Constructs, rewrites, repairs, interpolates, and optimizes graphs using the shared graph semantics and, when useful, learned scoring signals.
abstractgraph-graphicalizer is the ingestion layer.
It turns domain-specific inputs into labeled NetworkX graphs: molecules, sequences, matrices, RNA structures, protein contact networks, segmented image objects, attention patterns, and already graph-like data. Its role is not to define downstream decomposition or learning semantics. Its role is to make different sources speak the same graph language with meaningful node and edge attributes.
This layer answers:
- What are the entities in the original object?
- What relations connect them?
- Which labels or attributes should survive into the graph world?
abstractgraph is the core representation and operator layer.
It provides the common graph abstraction used by the rest of the ecosystem: graph labels, operators, decompositions, complements, combinations, serialization, hashing, vectorization, feature subgraphs, and display helpers. It is the place where graph structure becomes something that can be manipulated compositionally rather than only stored as an adjacency relation.
This layer answers:
- What does it mean to decompose a graph?
- Which transformations preserve useful structure?
- How can graph fragments be named, hashed, serialized, compared, or turned into vectors?
abstractgraph-ml is the estimation and analysis layer.
It consumes graph-derived representations from abstractgraph and turns them
into predictive or diagnostic machinery: estimators, neural models,
feasibility analysis, importance scoring, top-k selection, and model-facing
utilities.
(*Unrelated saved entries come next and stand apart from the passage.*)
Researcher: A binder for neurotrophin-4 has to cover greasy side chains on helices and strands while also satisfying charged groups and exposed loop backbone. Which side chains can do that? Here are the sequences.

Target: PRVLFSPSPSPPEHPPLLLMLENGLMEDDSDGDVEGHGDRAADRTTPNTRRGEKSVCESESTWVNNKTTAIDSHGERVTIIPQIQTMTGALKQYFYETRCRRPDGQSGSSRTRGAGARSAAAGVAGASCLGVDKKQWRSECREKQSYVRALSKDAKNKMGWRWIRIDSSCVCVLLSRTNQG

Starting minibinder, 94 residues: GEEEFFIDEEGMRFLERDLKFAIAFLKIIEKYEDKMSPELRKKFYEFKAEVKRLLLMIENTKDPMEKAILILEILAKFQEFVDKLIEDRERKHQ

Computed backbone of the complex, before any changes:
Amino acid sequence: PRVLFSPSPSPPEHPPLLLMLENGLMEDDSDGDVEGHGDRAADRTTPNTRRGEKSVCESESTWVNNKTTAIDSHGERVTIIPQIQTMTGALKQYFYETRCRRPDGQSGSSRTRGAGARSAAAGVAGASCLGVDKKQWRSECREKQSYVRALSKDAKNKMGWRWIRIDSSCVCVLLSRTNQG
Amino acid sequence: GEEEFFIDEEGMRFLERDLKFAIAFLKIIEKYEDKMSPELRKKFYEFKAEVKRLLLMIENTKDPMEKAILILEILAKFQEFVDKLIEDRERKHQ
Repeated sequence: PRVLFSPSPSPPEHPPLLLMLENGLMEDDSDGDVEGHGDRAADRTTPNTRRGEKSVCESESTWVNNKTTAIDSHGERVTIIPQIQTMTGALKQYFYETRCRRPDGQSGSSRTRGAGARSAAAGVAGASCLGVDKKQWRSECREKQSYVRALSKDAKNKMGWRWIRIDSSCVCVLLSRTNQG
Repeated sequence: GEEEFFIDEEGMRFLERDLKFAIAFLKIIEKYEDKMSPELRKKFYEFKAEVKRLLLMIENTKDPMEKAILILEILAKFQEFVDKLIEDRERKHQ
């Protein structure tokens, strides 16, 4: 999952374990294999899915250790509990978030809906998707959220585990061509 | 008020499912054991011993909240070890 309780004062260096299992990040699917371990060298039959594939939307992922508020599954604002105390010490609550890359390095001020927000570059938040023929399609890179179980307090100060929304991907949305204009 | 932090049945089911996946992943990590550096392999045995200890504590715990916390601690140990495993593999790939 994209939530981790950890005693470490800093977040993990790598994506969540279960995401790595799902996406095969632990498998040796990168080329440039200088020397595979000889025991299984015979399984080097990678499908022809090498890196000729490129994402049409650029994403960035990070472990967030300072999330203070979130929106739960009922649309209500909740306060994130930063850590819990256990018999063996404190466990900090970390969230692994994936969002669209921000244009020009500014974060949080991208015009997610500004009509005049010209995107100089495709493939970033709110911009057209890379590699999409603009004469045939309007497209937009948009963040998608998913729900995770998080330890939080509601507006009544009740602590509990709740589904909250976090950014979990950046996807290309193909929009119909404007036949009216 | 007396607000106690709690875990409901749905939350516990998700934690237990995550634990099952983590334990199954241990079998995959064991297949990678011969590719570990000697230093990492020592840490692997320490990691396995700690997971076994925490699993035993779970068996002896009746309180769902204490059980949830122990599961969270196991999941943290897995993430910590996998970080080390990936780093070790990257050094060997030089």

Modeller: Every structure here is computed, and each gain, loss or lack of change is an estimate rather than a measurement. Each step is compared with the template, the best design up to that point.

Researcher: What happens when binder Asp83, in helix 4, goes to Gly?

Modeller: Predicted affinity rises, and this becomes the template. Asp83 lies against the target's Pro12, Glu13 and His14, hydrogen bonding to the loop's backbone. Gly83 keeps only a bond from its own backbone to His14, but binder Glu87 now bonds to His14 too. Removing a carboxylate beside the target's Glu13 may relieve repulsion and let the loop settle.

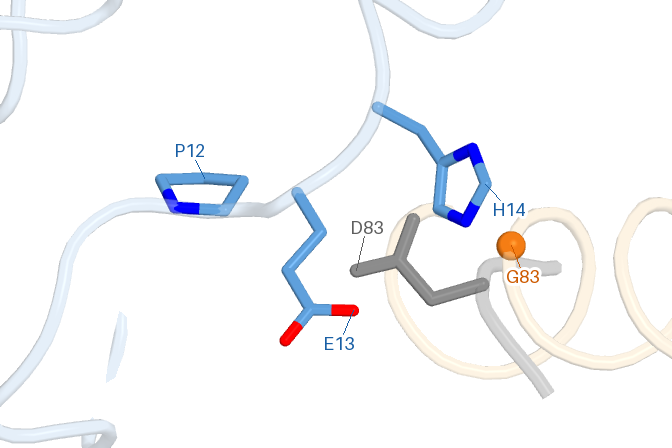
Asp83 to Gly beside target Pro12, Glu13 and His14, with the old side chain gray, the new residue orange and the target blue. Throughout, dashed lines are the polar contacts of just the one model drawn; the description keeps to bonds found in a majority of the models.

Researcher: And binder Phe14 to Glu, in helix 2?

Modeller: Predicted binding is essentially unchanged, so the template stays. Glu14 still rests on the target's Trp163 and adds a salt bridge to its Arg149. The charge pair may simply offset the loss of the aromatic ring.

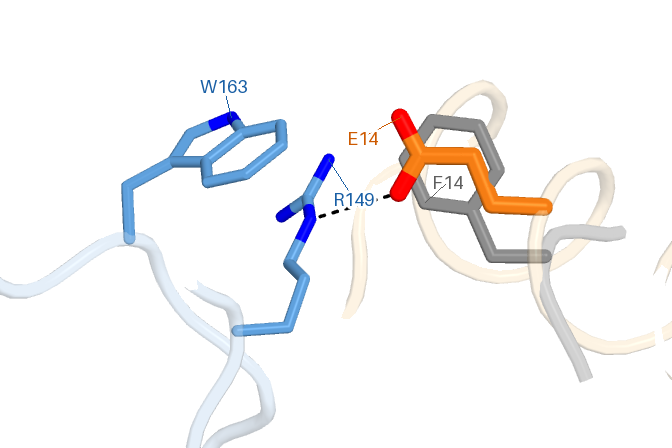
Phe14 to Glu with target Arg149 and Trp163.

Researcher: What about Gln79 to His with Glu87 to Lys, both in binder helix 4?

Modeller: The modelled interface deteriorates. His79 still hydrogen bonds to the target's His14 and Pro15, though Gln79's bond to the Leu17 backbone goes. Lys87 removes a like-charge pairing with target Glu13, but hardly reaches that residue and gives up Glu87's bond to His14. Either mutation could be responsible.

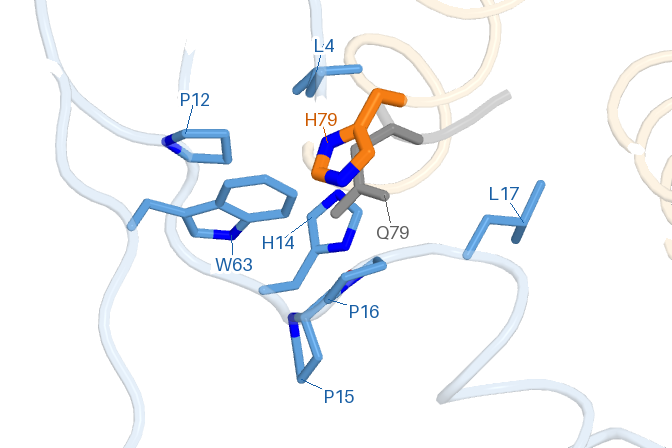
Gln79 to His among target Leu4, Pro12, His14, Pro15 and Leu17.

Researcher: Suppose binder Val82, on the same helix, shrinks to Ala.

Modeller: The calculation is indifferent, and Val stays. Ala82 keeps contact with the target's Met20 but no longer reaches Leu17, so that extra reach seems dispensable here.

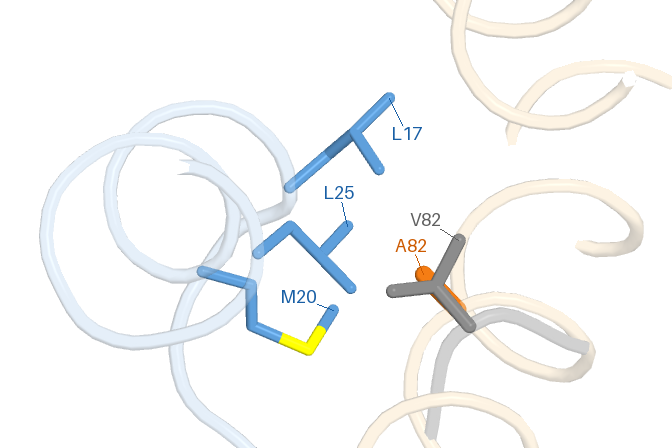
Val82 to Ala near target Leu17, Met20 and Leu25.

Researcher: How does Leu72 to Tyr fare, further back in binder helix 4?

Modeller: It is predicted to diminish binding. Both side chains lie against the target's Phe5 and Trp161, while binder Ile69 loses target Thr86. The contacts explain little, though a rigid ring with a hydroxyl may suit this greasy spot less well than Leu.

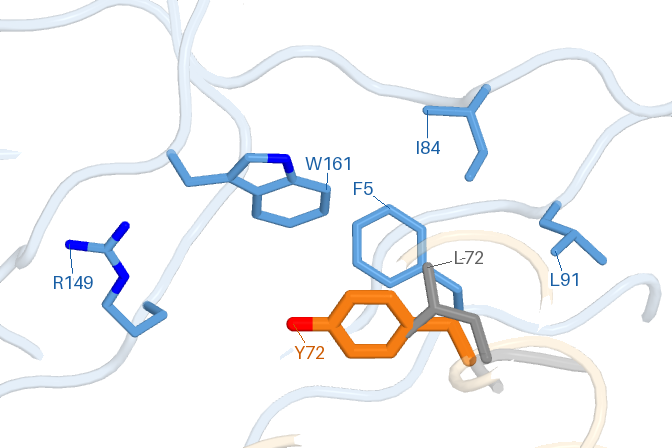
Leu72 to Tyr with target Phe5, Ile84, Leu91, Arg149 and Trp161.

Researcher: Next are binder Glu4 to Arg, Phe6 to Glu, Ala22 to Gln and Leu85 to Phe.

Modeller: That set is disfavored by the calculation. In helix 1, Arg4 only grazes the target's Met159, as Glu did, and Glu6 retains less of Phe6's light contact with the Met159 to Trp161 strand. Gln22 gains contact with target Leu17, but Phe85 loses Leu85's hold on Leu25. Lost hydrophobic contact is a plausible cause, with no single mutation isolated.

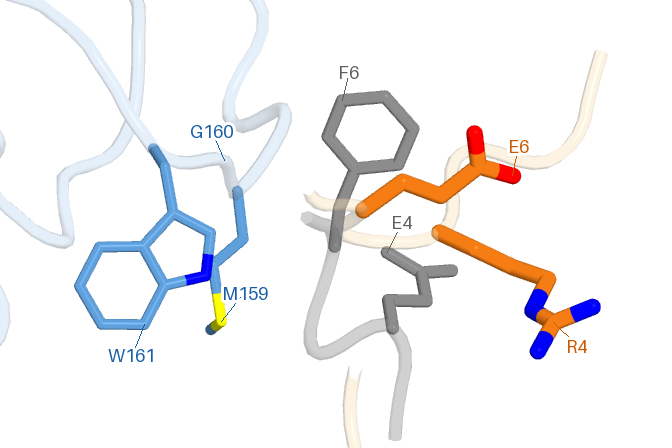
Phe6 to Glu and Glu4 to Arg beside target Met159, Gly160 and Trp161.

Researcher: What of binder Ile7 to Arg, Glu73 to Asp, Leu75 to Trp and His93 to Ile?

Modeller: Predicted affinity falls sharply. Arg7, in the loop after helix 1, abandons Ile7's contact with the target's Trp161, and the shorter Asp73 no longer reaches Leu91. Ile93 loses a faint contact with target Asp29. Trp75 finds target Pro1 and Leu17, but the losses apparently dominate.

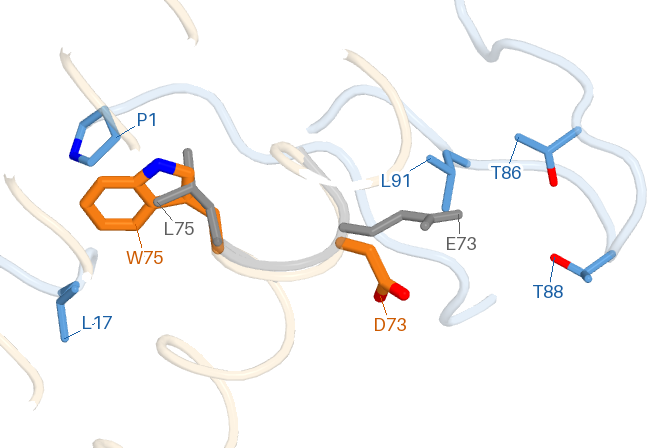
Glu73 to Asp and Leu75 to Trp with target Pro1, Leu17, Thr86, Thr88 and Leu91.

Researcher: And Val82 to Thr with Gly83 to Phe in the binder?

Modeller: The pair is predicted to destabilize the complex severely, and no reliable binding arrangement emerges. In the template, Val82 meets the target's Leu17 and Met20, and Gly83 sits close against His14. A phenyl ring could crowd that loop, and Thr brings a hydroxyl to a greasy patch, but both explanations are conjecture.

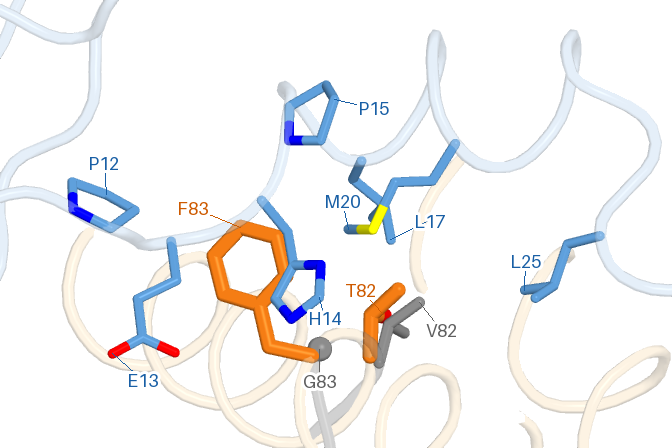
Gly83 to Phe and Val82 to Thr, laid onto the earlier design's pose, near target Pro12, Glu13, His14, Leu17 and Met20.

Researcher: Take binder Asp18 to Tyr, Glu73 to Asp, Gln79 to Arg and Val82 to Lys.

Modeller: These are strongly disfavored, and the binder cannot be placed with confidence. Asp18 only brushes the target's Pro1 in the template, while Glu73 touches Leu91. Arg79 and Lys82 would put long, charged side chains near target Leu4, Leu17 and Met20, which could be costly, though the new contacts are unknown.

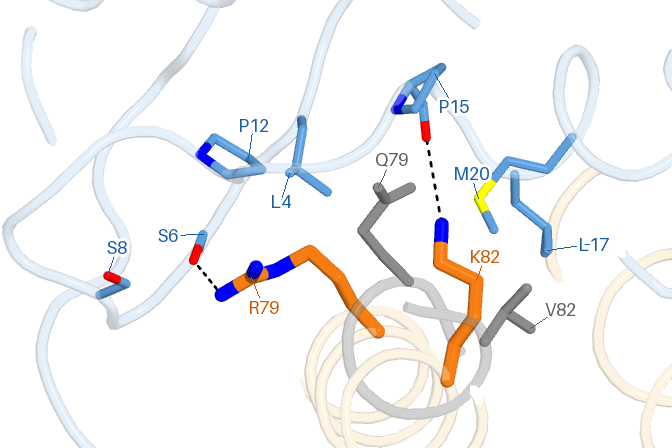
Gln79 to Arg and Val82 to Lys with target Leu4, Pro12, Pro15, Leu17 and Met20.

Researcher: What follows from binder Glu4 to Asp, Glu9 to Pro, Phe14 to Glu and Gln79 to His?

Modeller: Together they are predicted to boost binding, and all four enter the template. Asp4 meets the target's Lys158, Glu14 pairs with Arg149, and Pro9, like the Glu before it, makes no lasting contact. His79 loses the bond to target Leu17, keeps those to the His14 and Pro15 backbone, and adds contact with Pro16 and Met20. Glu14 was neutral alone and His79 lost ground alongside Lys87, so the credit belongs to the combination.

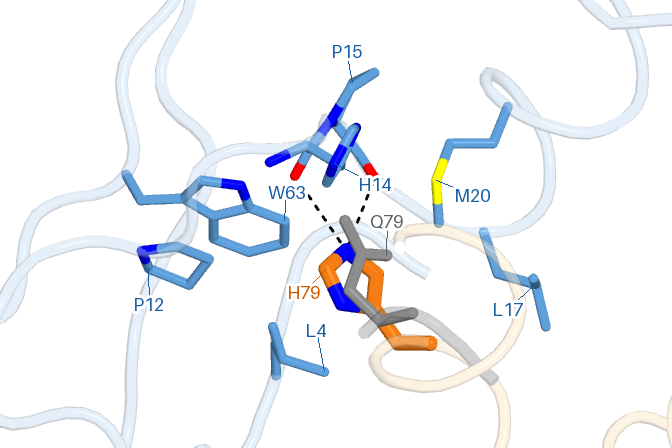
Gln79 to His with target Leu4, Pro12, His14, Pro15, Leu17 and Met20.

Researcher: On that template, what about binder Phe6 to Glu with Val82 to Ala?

Its purpose is to ask which graph components matter, whether a
target is learnable from available graph features, and how graph structure can
support supervised or unsupervised tasks.
This layer answers:
- Which graph-derived features predict a property?
- Which decomposed components are important?
- Is a feature set or representation feasible for the task?
- Which models or ranked graph components should be selected?
abstractgraph-generative is the constructive layer.
It uses the graph semantics and learning machinery to build or modify graphs: rewriting, autoregressive generation, conditional generation, interpolation, optimization, and repair. It closes the loop from analysis back to construction: learned signals can guide which graph edits to make, while graph operators provide the space in which edits and generated objects remain meaningful.
This layer answers:
- How can a graph be repaired while preserving constraints?
- How can new graph structures be generated conditionally?
- How can one graph be interpolated toward another?
- How can learned objectives guide graph search or optimization?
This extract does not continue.